There is too little personality in the advertising of books, and when we say personality we mean, in most cases, the author’s personality. The bald and unconvincing recital of the opinion of the Westminster Gazette, that this is a book every Anglo-American should read, is as nothing compared with a few dozen words that could have been written of, or by, no man on earth except H. G. Wells.

The internal factor of H. G. Wells’s novel The Undying Fire is so big that it constitutes a sort of a least common multiple of the hopes, doubts and fears of hundreds of thousands of humans. A 100 per cent. sale of the book, under existing merchandising conditions, would be 400,000 copies, at the very least. It ought to be advertised in every national and religious weekly of 10,000 circulation or over in the United States, and in every periodical of that circulation reaching a rural audience. And it ought to be advertised, essentially, in this manner:

Shall Man Curse God and Die?
No! Job Answered
No! H. G. Wells Tells Stricken Europe
Read His New Short Novel, “The Undying Fire,”
in Which He Holds Out the Hope that Men
May Yet Unite to Organize the World and
Save Mankind from Extinction

Such an appeal to the hope, the aspiration, the unconquerable idealism of men everywhere, to the social instinct which has its roots in thousands of years of human history, cannot fail.

6

Books are wrongly advertised, as we have said, and they are inadequately advertised, by which we mean in too few places; and perhaps “insufficiently advertised” had been a more accurate phrase.

It is correct and essential to advertise books in periodicals appealing wholly or partly to book readers. It is just as essential to recruit readers.

Book readers can be recruited just as magazine readers are recruited. The most important way of getting magazine readers is still the subscription agent. Every community of any size in these United States should have in it a man or woman of at least high school education and alert enthusiasm selling books of all the publishers. Where there is a good bookstore such an agent is unnecessary or may be found in the owner of the store or an employee thereof. Most communities cannot support a store given over entirely to bookselling. In them let there be agents giving their whole time or their spare time and operating with practically no overhead expense. Where the agents receive salaries these must be paid jointly by all the publishers whose books they handle. This should naturally be done through a central bureau or selling agency. Efficient agencies already exist.

The “book agent” is a classical joke. He is a classical joke because he peddled one book, and the wrong sort of a book, from door to door. You must equip him with fifty books, new and alluring, of all publishers; and arm him with sheets and circulars describing enticingly a hundred others.
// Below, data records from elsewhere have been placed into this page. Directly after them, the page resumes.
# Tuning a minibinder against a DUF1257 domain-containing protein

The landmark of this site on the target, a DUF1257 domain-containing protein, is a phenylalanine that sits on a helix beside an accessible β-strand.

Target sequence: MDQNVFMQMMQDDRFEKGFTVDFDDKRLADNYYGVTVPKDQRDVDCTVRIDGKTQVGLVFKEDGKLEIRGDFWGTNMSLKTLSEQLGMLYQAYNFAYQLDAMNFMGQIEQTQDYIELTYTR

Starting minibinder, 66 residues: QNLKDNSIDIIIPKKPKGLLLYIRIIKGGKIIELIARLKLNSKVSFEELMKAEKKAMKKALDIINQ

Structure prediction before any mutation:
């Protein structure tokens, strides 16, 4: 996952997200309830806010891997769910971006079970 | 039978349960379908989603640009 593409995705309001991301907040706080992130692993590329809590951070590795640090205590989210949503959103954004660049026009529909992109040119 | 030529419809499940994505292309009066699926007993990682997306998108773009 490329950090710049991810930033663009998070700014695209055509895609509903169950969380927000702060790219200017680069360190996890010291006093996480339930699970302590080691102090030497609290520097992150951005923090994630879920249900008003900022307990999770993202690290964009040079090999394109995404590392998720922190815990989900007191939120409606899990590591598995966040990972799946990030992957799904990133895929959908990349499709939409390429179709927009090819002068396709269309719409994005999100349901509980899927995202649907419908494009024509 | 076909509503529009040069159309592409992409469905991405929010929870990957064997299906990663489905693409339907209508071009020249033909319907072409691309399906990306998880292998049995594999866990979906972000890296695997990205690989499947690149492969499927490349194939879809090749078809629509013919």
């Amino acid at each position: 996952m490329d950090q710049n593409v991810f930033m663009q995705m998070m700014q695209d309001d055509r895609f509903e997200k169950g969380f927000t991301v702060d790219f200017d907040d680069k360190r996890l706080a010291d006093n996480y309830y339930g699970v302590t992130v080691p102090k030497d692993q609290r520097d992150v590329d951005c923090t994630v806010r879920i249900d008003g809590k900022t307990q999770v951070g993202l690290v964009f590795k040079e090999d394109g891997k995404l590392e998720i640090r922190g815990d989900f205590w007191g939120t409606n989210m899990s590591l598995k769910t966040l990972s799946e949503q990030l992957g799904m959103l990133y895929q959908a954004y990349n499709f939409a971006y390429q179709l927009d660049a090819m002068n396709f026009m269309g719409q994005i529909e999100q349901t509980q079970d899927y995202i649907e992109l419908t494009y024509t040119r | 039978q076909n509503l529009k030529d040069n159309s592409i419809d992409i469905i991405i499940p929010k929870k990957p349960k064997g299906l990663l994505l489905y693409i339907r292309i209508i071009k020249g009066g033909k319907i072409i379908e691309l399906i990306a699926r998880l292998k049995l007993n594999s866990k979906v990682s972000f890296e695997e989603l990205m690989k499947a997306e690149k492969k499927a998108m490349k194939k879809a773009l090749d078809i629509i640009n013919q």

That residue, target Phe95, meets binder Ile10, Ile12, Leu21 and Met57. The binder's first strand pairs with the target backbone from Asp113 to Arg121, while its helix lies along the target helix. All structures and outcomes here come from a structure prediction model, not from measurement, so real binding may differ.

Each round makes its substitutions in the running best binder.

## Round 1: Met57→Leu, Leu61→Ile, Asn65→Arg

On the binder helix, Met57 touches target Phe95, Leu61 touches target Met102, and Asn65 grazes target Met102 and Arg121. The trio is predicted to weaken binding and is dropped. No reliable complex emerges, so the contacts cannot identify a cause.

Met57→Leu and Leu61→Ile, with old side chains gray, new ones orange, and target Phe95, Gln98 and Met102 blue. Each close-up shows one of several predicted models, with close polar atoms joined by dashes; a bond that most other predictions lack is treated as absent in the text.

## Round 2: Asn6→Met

He must know individuals and their tastes and must have one or more of the best book reviewing periodicals in the country. He must have catalogues and news notes and special offers to put over. If he gives you all his time he must have assurance of a living, especially until he has a good start or exhibits his incapacity for pioneering. He must have an incentive above and beyond any salary that may be paid him.

But the consideration of details in this place is impossible. The structural outline and much adaptable detail is already in highly successful use by periodicals of many sorts. In fundamentals it requires no profounder skill than that of the clever copyist.